Aim/hypothesis: To gain insight into the physiologic determinants of postabsorptive endogenous glucose output (EGO) in humans.
Methods: We analysed the data of 344 non-diabetic subjects (212 men and 132 women) with a wide range of age (18-85 years) and body mass index (15-55 kg/m2) who participated in the European Group for the Study of Insulin Resistance (EGIR) project. Whole-body endogenous glucose output was measured by tracer ([3H]glucose) dilution at steady-state, peripheral insulin sensitivity (alpha glucose clearance/alpha insulin) was measured by the euglycaemic insulin (7 pmol x min(-1) x kg(-1)) clamp technique.
Results: Whole-body endogenous glucose output showed a large variability (mean = 768 +/- 202 micromol x min(-1), range 209-1512) and was strongly related to lean body mass (r = 0.63,p < 0.0001). This association entirely explained the endogenous glucose output being higher in men than in women (827 +/- 189 vs 674 x 187 micromol x min(-1), p < 0.0001), its relation to body mass (+ 10 +/- 2 per unit of body mass index, p < 0.0001) and its trend to decline with age (-1.1 +/- 0.7 micromol x min(-1) per year, p = 0.10). Although inversely related to one another (r = -0.41, p < 0.0001), peripheral insulin sensitivity and fasting plasma insulin were both independently associated with endogenous glucose output in an inverse fashion (with partial r's of 0.19 and 0.21, respectively, after adjusting for lean body mass and centre, p < 0.0001 for both).

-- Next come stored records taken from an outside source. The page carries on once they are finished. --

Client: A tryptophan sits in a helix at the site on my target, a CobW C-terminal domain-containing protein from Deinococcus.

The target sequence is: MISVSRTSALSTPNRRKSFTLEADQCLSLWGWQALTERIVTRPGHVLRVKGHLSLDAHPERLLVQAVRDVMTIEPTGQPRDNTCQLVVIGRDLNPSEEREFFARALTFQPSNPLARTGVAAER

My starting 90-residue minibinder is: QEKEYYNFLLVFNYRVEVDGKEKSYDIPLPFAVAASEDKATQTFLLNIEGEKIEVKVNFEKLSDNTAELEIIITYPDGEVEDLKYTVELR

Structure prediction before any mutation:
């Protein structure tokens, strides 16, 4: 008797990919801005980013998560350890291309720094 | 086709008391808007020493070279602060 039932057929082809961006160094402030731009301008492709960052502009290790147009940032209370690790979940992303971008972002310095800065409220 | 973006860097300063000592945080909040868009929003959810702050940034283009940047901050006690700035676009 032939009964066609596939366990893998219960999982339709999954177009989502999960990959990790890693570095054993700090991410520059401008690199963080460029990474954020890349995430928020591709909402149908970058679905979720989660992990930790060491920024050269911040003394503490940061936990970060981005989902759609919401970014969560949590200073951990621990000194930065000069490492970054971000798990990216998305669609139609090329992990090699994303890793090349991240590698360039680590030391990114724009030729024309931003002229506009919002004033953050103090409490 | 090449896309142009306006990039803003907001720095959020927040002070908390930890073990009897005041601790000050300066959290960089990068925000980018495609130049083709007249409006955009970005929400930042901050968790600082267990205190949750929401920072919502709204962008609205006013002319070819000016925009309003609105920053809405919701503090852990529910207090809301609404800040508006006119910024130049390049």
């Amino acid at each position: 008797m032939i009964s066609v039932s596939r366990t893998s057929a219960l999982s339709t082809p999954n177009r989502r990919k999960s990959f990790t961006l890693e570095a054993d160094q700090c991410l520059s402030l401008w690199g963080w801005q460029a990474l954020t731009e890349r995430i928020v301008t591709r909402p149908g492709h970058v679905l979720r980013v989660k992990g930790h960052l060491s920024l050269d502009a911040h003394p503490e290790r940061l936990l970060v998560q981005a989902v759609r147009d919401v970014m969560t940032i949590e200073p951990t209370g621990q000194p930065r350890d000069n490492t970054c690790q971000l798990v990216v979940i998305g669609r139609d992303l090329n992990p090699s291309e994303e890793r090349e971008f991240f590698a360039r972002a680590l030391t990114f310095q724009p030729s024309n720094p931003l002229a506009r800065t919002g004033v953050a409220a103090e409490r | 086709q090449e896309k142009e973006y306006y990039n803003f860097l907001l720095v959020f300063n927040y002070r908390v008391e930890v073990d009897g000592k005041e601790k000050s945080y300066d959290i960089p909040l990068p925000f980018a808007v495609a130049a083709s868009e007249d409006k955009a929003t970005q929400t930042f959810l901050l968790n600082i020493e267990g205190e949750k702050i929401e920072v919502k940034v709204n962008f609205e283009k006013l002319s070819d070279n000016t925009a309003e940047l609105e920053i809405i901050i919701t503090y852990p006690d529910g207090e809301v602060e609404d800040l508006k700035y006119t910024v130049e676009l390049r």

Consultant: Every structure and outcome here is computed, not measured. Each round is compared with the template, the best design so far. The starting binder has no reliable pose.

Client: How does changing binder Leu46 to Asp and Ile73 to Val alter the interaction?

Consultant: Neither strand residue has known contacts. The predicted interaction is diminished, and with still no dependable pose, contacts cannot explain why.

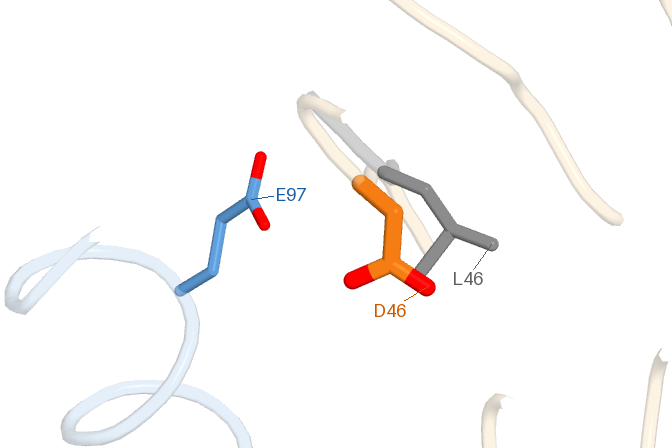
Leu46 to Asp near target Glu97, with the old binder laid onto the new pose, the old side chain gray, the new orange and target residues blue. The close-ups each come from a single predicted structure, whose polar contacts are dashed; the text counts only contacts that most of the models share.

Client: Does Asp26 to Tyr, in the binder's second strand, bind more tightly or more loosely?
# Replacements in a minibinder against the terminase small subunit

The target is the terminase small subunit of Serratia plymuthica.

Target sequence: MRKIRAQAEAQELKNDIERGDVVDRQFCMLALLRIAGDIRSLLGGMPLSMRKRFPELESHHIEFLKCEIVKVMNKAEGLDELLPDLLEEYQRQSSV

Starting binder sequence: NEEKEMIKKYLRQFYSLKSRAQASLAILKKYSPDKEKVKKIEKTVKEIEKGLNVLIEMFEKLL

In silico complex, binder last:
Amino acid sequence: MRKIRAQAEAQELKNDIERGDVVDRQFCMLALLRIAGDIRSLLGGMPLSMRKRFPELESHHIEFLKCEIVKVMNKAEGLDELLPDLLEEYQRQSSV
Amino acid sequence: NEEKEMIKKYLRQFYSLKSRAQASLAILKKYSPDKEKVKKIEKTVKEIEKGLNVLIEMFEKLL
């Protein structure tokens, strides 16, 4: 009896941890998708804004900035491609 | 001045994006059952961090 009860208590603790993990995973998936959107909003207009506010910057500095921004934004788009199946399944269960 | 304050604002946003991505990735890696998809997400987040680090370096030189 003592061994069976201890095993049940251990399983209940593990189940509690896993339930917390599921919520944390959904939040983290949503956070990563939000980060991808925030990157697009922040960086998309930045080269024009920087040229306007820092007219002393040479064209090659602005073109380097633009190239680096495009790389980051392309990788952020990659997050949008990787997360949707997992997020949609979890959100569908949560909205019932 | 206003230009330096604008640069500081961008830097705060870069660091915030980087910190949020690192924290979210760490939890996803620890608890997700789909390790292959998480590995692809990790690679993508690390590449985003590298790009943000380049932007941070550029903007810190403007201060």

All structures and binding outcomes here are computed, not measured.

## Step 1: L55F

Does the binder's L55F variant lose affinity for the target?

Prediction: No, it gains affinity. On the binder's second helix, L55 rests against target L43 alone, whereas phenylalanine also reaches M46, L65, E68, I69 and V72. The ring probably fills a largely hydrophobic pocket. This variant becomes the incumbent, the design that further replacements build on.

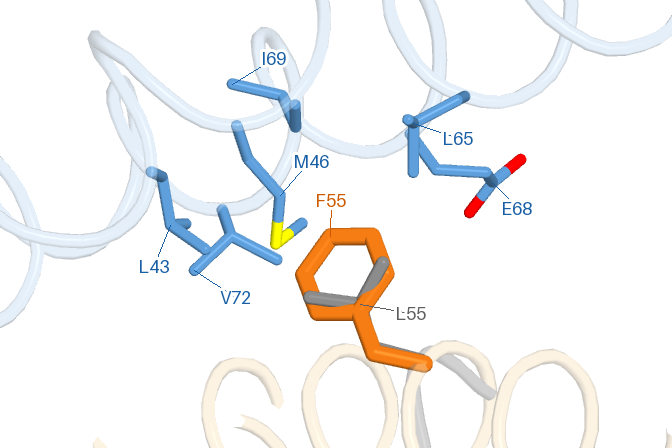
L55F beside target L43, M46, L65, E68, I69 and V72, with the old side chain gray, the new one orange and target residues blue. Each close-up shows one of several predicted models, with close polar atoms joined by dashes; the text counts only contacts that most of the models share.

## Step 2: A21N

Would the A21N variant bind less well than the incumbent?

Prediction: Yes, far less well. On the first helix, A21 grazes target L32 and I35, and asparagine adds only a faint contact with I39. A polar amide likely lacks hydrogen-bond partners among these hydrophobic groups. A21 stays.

Conclusion/interpretation: Among non-diabetic subjects in the postabsorptive condition, total body endogenous glucose output variability is wide and is largely explained by the amount of lean mass; this, in turn, explains differences in total endogenous glucose output due to sex, obesity and age. Independently of the amount of lean mass, peripheral insulin resistance is associated with a higher endogenous glucose output independently of fasting plasma insulin concentration, suggesting coupled regulation of insulin action in peripheral tissues and the liver.